While I was not a member of the committee, I followed the issue very closely. It had a great deal of interest in my riding, for several reasons. I would like to commend members on all sides of the House for a truly productive committee process.
I know my colleague from Winnipeg Centre mentioned some of the amendments that he would like to have seen take place. I would underscore that my understanding is that the amnesty was simply too complex to build into the bill and must be dealt with administratively on a case by case basis. I would also really encourage anyone who has a criminal record to apply for a pardon before undertaking international travel.
I am very pleased to speak of some of the other amendments that are found in Bill C-10. Members are undoubtedly aware that countries treat cannabis possession in different ways. Some countries tolerate certain forms of possession and consumption, certain countries apply administrative sanctions or fines and others have penal solutions to the issue.

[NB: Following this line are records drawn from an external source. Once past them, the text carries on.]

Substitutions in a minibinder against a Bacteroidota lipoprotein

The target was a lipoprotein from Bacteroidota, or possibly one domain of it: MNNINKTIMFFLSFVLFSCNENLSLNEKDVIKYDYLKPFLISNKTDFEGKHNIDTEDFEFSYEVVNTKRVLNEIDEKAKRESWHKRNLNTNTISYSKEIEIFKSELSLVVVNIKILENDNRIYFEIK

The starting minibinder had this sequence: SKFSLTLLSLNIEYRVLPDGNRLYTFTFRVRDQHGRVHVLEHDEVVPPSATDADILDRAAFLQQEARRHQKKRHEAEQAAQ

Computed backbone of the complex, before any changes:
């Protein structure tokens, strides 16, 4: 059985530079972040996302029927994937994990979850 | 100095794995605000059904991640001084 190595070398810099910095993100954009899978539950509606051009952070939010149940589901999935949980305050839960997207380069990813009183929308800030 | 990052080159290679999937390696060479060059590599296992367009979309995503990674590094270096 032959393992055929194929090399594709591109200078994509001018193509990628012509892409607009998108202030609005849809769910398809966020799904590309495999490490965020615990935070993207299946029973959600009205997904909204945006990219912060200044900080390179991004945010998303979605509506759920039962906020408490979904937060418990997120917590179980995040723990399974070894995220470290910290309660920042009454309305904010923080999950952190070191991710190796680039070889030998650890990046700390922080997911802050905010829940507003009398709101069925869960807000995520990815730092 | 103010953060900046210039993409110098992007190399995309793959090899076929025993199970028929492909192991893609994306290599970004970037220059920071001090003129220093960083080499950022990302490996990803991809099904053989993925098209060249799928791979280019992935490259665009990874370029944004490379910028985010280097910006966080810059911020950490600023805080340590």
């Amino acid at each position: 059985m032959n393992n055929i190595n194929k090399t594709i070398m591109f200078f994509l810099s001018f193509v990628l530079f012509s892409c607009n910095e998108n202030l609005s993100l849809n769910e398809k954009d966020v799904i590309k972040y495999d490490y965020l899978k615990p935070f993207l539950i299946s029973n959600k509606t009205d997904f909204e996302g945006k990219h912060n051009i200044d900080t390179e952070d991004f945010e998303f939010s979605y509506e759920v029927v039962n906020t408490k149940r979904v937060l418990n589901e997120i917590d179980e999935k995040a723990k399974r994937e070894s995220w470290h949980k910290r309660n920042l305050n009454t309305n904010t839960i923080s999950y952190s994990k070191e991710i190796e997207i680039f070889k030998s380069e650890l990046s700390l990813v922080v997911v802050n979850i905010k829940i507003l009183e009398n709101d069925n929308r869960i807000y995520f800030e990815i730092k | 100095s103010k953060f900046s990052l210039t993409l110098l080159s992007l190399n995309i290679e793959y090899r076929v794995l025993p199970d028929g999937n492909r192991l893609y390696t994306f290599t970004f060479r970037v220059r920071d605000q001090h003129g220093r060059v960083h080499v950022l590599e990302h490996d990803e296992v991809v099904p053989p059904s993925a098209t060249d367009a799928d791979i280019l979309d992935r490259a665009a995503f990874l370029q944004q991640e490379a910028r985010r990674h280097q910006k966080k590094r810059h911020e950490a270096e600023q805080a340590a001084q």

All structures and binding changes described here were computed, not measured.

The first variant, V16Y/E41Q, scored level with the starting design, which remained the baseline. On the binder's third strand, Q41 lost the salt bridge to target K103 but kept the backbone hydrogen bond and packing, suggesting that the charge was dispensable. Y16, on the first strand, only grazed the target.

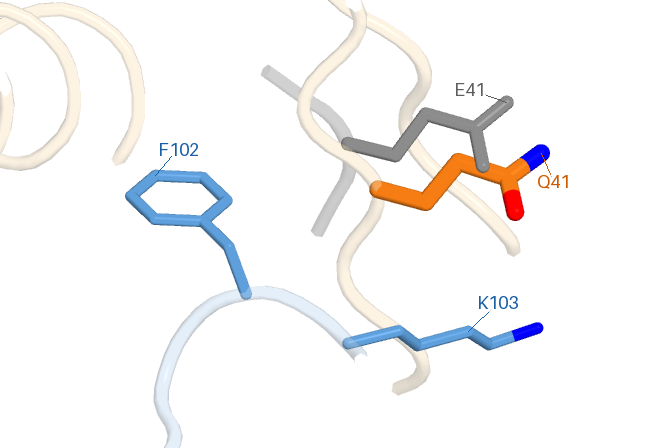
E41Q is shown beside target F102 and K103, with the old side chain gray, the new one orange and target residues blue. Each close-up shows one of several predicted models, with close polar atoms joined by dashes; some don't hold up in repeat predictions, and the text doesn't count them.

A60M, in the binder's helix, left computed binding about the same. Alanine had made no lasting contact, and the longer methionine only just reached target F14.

Despite the different legal approaches toward cannabis, there is a common trend and we certainly can see this particularly in European countries. There is the development of alternative measures to criminal possession for the cases of use and possession of small quantities of cannabis for personal use. There is regime that can involve fines, cautions, prohibition, exemption from punishment and counselling, and we see these among the European judicial systems.
In Australia some states and territories have also adopted cannabis decriminalization measures. Some of these measures are similar to the ones being contemplated in Bill C-10, which is before the House. I would like to take just a few moments to describe the situation in South Australia, the first Australian jurisdiction to adopt cannabis decriminalization measures, and I think we can learn from this example.
Reform of the cannabis laws in South Australia came with the bill entitled, the controlled substances act amendment of 1986. This amendment proposed a number of changes to the controlled substances act of 1984, including the insertion of provisions dealing with the expiation of simple cannabis offences. This represented an adoption of a new scheme for expiation for simple cannabis offences, such as possessing or cultivating small amounts of cannabis for personal use or possessing implements for using cannabis.
The cannabis expiation notice, also known as CEN, came into effect in South Australia in 1987. Under this scheme, adults committing “simple cannabis offences” could be issued an expiation notice. Offenders were able to avoid prosecution by paying specified fees. The fees ranged in Australian dollars between $50 and $150, and Australian dollars are fairly comparable with Canadian dollars, as I am sure everyone is well aware. This fine had to be paid within 60 days of the issue of the notice. Failure to pay the specified fee within the 60 day period could lead to prosecution in court and the possibility of a conviction that would then be on a person's record.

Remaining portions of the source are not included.